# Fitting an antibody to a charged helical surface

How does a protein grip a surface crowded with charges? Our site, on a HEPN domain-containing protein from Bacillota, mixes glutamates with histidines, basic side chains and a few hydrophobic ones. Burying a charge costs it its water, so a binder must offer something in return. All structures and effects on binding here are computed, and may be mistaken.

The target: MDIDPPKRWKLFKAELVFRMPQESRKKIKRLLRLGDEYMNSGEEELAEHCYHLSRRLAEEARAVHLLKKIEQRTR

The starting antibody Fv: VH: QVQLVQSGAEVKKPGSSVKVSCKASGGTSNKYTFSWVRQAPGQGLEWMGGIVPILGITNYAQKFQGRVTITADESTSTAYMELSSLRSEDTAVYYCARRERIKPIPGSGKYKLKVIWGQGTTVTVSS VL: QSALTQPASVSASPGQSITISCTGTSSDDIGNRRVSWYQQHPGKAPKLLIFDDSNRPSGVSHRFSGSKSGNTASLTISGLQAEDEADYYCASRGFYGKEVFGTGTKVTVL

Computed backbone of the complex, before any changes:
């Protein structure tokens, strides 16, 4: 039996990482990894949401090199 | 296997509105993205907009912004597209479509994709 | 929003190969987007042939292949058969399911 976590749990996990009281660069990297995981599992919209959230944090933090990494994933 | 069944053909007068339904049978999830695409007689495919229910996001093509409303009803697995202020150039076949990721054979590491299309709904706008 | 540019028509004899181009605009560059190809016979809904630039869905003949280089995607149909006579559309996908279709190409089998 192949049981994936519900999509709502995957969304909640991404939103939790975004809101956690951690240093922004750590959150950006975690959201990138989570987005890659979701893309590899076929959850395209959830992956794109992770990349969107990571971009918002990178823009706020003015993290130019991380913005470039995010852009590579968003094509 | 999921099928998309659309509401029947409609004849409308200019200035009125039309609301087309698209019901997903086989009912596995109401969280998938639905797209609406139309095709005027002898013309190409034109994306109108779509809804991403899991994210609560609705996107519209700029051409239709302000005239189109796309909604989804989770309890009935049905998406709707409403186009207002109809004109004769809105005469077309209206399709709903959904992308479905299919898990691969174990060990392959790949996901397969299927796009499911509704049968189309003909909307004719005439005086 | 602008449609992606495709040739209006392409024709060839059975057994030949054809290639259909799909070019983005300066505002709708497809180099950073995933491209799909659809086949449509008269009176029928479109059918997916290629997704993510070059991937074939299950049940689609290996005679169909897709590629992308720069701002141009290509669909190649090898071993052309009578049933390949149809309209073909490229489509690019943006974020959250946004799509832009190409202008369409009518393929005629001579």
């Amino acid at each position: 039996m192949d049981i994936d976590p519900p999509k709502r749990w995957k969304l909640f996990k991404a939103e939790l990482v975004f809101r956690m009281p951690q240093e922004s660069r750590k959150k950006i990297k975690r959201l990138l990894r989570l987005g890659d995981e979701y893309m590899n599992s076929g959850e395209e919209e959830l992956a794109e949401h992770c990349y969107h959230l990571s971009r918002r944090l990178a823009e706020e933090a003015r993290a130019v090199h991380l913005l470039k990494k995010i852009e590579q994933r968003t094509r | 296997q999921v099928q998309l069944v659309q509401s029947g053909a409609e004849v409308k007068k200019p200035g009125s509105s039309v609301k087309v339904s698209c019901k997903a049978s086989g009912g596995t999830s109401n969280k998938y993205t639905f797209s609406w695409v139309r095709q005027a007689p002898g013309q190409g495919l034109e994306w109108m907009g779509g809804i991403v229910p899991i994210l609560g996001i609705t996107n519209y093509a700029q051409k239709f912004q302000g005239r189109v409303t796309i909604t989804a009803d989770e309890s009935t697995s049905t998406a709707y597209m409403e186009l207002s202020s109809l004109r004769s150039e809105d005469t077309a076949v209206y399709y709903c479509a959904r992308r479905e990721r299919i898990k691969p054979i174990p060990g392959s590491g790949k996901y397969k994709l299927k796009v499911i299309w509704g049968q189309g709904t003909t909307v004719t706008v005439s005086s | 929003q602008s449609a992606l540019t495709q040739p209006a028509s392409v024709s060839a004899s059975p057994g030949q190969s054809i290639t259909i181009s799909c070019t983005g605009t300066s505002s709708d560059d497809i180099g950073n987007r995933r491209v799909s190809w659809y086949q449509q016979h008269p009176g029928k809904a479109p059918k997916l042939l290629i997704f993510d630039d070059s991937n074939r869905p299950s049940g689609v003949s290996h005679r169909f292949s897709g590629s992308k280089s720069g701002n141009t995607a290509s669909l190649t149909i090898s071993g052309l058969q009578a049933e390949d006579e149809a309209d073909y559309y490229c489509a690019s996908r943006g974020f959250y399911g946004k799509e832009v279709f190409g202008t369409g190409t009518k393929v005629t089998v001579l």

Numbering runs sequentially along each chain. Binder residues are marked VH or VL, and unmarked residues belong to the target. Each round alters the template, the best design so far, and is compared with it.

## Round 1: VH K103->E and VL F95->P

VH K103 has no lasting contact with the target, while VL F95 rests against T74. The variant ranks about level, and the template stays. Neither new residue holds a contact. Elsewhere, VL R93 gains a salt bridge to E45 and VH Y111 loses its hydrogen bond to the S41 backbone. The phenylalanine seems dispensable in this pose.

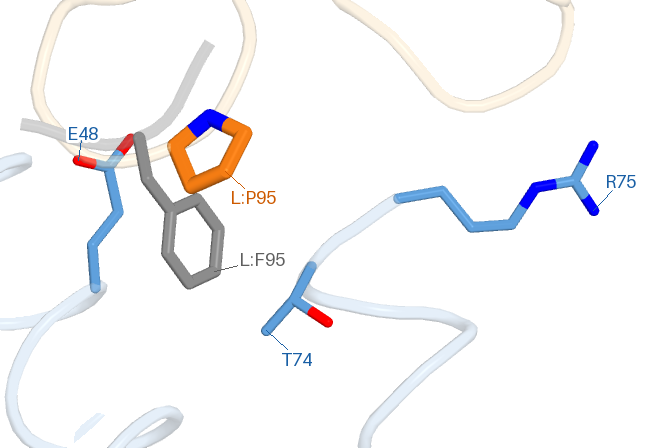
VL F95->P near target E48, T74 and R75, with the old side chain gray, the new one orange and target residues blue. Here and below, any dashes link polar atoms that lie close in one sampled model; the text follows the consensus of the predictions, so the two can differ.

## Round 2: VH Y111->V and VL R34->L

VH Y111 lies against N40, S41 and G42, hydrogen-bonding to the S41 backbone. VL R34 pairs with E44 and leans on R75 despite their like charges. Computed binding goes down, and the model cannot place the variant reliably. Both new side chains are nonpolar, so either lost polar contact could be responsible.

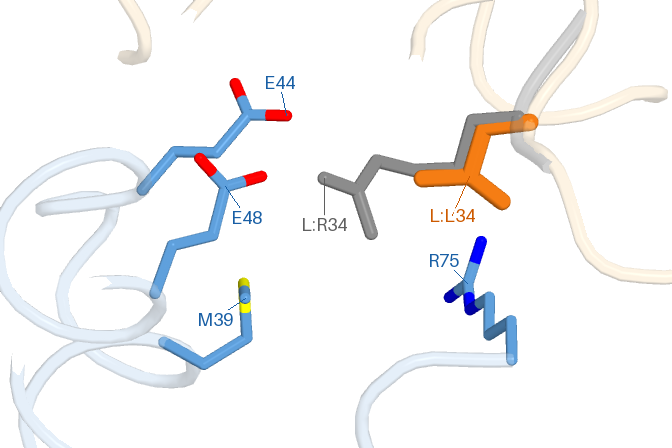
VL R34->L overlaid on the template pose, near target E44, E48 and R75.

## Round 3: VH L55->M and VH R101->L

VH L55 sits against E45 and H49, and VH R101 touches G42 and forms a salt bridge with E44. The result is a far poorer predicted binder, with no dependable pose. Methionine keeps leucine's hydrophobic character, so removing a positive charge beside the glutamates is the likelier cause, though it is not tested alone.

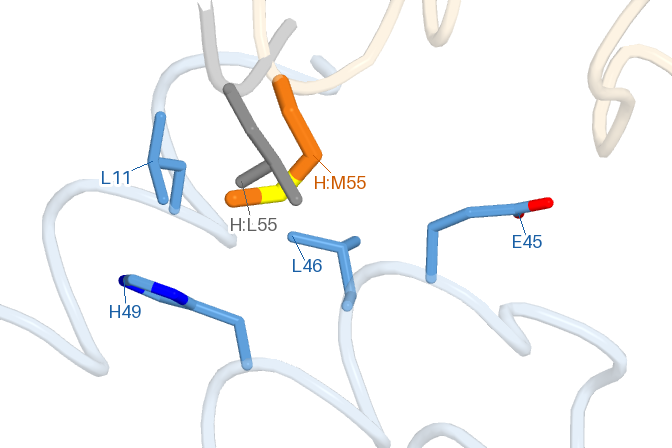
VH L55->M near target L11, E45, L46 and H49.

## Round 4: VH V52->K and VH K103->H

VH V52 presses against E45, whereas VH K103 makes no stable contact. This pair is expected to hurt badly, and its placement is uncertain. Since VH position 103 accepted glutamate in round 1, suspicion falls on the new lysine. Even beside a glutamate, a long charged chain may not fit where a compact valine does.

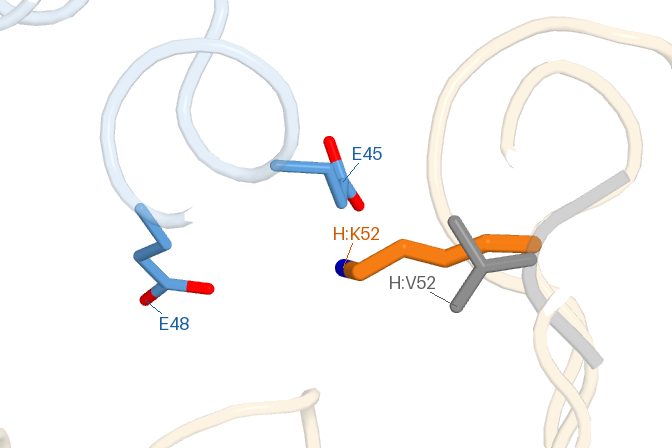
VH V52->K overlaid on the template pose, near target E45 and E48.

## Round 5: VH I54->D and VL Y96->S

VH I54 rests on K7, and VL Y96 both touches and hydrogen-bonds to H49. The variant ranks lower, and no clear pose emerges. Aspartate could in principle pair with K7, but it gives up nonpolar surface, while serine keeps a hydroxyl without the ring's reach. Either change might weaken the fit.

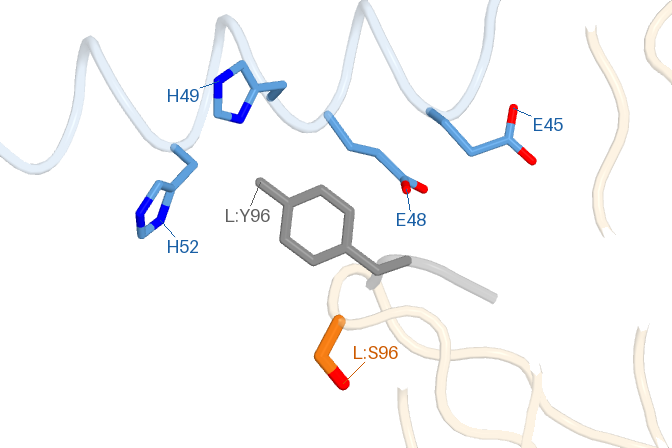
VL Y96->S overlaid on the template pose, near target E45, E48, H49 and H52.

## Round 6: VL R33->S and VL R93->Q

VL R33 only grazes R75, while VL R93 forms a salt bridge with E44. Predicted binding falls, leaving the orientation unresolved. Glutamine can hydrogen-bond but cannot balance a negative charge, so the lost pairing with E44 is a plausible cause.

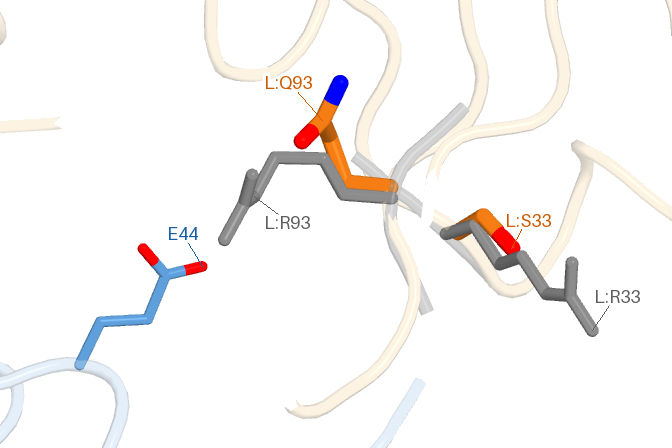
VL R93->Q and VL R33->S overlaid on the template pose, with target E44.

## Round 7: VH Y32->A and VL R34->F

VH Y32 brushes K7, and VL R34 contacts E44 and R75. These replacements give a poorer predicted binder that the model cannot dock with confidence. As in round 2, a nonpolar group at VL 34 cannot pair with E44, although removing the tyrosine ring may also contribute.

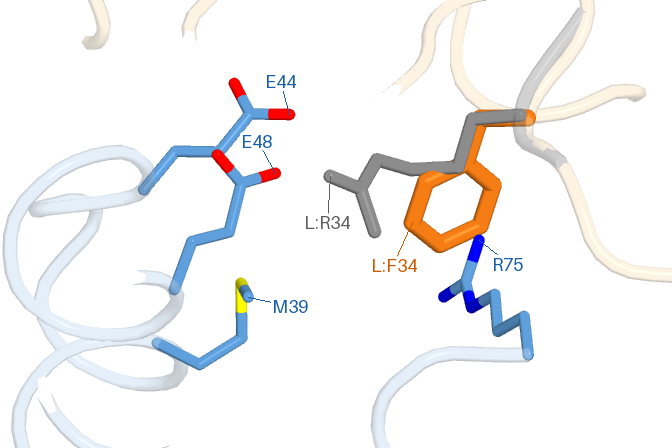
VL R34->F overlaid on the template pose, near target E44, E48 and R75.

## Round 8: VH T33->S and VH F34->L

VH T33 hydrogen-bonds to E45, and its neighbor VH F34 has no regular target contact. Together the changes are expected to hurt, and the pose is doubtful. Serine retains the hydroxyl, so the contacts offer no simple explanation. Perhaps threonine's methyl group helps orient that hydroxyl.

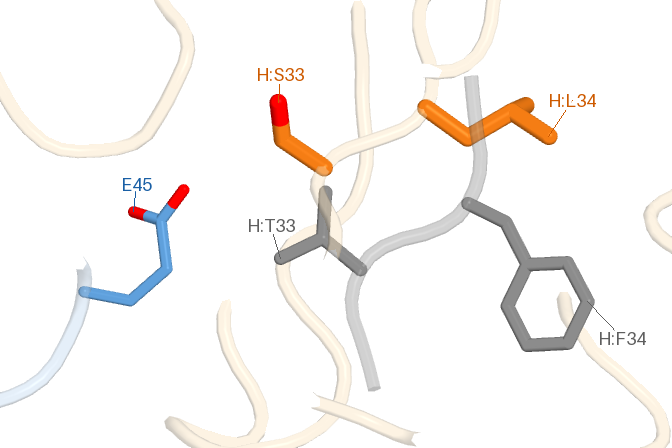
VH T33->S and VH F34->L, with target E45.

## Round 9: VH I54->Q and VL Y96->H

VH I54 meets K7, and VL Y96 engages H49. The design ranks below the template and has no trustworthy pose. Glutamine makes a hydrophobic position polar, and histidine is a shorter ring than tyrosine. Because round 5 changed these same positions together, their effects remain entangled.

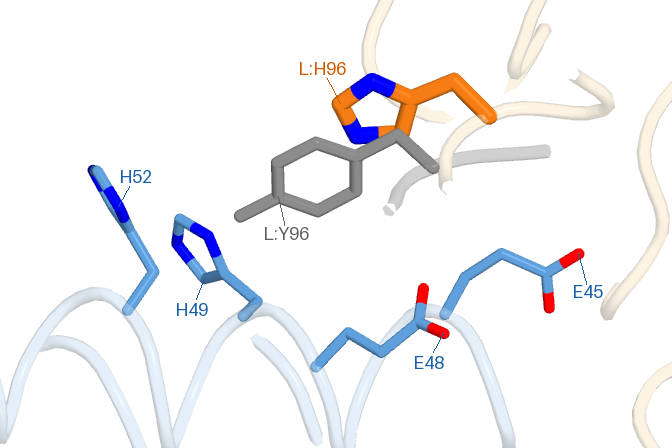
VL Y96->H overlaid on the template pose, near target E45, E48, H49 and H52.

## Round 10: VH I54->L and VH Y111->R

#### What to do:
Where does the string "antibody" appear in the records above? Return every line that holds it.

#### Answer section:
# Fitting an antibody to a charged helical surface
The starting antibody Fv: VH: QVQLVQSGAEVKKPGSSVKVSCKASGGTSNKYTFSWVRQAPGQGLEWMGGIVPILGITNYAQKFQGRVTITADESTSTAYMELSSLRSEDTAVYYCARRERIKPIPGSGKYKLKVIWGQGTTVTVSS VL: QSALTQPASVSASPGQSITISCTGTSSDDIGNRRVSWYQQHPGKAPKLLIFDDSNRPSGVSHRFSGSKSGNTASLTISGLQAEDEADYYCASRGFYGKEVFGTGTKVTVL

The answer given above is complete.